ATHENS — The tendency right about now is to pile on.

Yes, there has been some pretty questionable coaching going on at Georgia this season. Certainly there have been some poor in-game decisions made and some clocks mismanaged and some methodology to be second-guessed. Yes, the Bulldogs lost to Vanderbilt, an almost unpardonable sin in these parts in any year.

And then, on top of all that, Georgia’s starting inside linebackers — Natrez Patrick and Roquan Smith — decided the hours after that aforementioned defeat would be a good time to flare up inside a dorm room at McWhorter Hall. That’s an unproven allegation, of course. Called to the dorms because of a that distinctive odor coming from Room 422, police couldn’t find any marijuana therein. But they’re sure they smelled it, confiscated several drug-related objects associated with it and filed a public report on it.

So it will have to be dealt with. Coach Kirby Smart and the UGA administration will have to decide how to handle that situation. They were already aware of it before news broke via DawgNation and other media outlets on Tuesday. So we should hear something relatively soon.

But none of this means that the Bulldogs are doomed under Smart’s leadership.

I’ve been asked about that a lot lately, about the direction of the program under the young new coach. Here we are just past the halfway point of the season, and Georgia sits at 4-3 overall and 2-3 in the conference with a date looming against SEC East-leading and 15th-ranked Florida (5-1, 3-1) in Jacksonville.

The good news is the Bulldogs have a week off beforehand. That’s the bad news, too. Now Georgia and its fickle fan base will get to sit in this muck and stew for an extra week as they await what they’ve already decided will be another disappointing weekend in Jacksonville.

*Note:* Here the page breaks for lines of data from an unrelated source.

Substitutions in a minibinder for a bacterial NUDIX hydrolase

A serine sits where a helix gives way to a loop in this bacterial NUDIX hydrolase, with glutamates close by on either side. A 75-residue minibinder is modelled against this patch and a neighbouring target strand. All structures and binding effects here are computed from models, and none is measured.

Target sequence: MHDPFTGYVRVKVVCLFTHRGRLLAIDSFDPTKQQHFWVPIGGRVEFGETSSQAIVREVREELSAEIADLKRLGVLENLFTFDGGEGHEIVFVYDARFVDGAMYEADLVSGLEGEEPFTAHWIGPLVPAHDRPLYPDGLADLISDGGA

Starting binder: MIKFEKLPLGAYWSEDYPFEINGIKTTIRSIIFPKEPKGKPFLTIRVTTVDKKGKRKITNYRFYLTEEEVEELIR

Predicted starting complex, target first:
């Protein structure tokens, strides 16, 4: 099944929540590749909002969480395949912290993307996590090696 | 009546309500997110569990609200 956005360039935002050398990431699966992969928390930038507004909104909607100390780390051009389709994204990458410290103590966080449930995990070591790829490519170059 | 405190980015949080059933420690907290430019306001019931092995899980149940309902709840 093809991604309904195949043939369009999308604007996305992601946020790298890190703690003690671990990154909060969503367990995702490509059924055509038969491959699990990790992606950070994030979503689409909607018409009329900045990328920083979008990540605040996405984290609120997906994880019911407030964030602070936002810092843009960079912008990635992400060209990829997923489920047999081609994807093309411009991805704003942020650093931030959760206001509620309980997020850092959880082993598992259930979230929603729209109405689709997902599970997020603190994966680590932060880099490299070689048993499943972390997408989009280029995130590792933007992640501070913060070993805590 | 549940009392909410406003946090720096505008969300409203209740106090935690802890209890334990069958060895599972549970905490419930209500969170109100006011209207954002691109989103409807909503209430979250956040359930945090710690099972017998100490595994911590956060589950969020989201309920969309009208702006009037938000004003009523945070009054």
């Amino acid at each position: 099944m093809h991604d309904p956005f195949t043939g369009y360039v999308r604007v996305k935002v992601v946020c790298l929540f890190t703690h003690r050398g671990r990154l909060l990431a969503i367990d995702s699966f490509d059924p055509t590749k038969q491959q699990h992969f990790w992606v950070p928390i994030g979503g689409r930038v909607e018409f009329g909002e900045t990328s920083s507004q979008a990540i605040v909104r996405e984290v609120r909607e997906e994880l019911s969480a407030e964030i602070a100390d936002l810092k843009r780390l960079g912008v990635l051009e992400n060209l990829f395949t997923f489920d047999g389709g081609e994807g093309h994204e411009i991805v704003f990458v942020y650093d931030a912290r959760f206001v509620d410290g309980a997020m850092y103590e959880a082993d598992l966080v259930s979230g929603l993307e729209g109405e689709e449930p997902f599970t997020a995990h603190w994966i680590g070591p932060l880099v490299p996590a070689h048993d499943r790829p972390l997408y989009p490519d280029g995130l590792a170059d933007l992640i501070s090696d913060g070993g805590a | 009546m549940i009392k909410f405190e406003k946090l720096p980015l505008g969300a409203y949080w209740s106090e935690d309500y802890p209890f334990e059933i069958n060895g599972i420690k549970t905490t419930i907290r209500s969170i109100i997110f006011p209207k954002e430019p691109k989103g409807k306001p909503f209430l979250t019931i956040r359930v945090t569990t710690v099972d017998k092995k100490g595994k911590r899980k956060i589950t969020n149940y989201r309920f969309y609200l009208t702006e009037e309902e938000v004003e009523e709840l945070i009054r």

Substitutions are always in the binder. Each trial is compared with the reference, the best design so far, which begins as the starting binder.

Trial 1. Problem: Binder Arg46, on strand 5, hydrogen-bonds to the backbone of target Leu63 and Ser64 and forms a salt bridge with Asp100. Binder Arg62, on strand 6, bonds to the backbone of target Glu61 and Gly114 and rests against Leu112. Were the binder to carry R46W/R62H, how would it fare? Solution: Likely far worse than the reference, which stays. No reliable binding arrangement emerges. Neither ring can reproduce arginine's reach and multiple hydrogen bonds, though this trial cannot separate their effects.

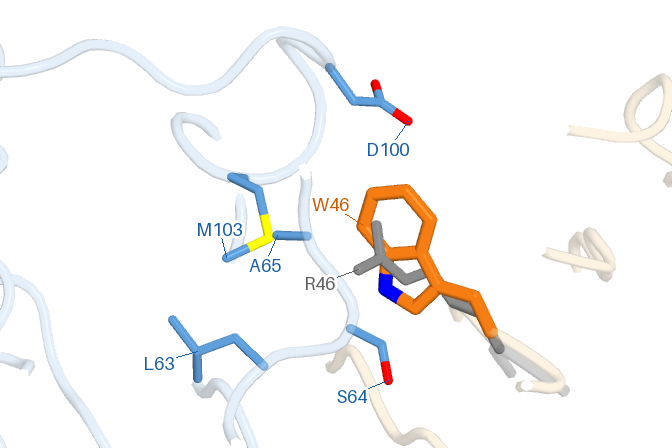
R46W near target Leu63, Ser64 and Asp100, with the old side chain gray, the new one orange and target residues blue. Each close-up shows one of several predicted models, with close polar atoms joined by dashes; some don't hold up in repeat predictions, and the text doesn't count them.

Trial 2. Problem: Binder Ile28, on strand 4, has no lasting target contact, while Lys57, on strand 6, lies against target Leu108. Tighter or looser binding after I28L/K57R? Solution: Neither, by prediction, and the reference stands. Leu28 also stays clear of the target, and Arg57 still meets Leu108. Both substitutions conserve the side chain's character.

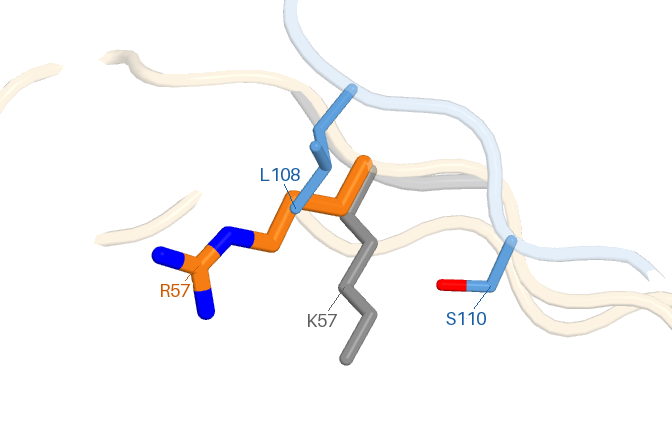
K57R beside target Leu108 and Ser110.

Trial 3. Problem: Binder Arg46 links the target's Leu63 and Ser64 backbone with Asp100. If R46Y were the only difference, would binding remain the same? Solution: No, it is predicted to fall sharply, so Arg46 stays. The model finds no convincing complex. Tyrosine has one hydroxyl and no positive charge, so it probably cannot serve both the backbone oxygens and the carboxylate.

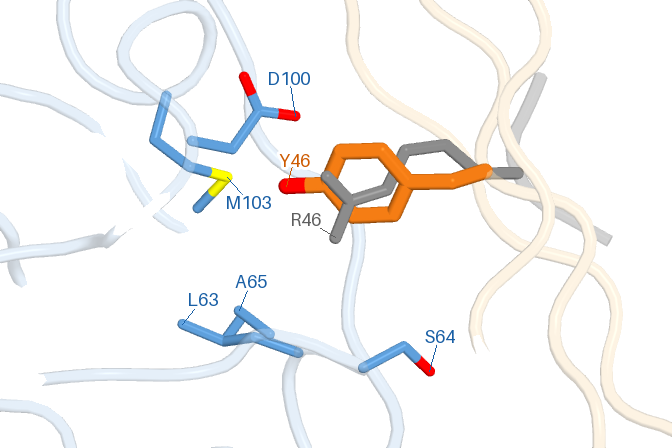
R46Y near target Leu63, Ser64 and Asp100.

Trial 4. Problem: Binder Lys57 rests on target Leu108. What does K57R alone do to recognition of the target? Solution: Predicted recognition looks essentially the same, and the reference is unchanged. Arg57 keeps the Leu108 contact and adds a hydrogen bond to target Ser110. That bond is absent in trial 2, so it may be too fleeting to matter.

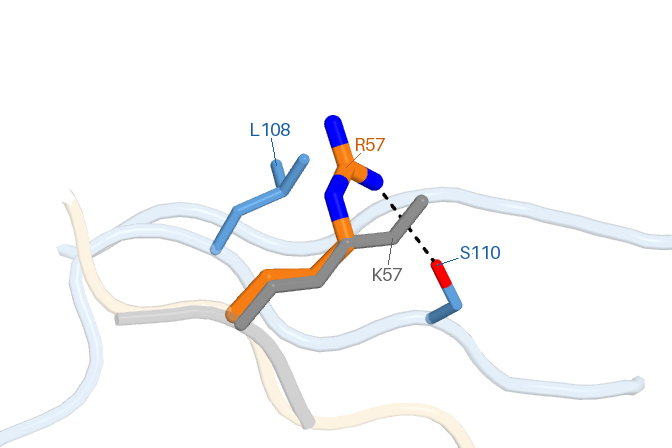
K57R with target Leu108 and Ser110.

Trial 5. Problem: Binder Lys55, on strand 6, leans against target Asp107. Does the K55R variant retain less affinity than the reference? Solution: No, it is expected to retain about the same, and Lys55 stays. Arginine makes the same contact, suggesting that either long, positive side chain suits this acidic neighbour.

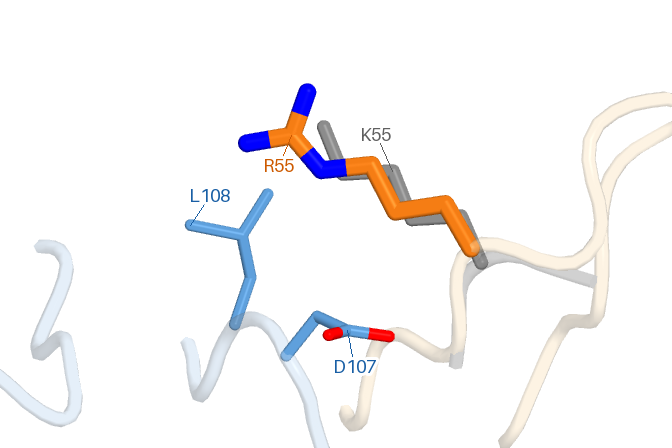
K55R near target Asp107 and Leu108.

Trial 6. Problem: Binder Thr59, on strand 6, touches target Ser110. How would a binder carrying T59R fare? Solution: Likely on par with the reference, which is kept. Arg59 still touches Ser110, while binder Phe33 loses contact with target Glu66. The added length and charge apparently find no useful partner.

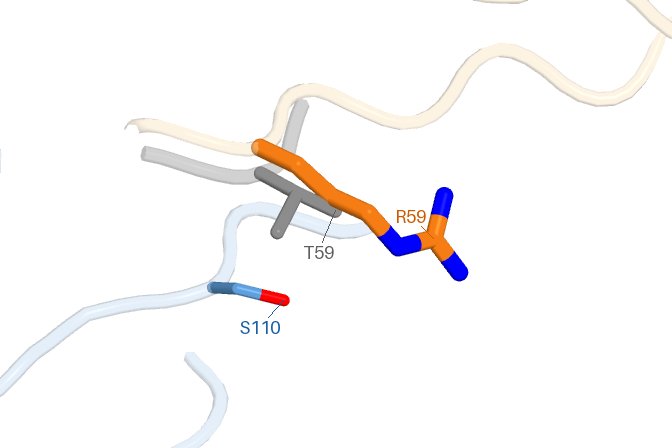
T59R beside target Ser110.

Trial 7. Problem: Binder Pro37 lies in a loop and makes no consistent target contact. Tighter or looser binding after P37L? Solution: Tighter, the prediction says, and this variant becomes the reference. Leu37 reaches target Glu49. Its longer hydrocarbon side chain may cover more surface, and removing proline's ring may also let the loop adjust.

It’s rationalization time for those who have always been in the pro-change camp regarding Georgia’s head coach. But I’ve never bought that this was a mean-nothing year because it is Smart’s first one. This was not a total rebuild for the Bulldogs.

A lot of people want to compare what’s going on with the Bulldogs in 2016 to what was happening with Alabama under Nick Saban in 2007. But it’s not the same thing. The Crimson Tide was coming off a 6-7 disaster the previous year under Mike Shula and was mired in an NCAA investigation that ended up further impacting the program with vacated wins and scholarship reductions. Saban went 7-6 that first season with a win over Colorado in the Independence Bowl.

Georgia is broken, but not that broken. Smart is here now because Mark Richt wasn’t cashing in with championships at a time when the East was there for the taking. And, truth be known, it was this year, too. That’s clearly not going to happen now.

The fact is, Georgia is as close to being 6-1 as it is to 2-5. That’s how narrow the margins are between winning and losing in this league.

“Every game has come down to the fourth quarter with the exception of Ole Miss,” Smart pointed out Tuesday. “Every one of those games easily could have gone either way. That’s SEC football. Welcome to the world we live in as coaches.”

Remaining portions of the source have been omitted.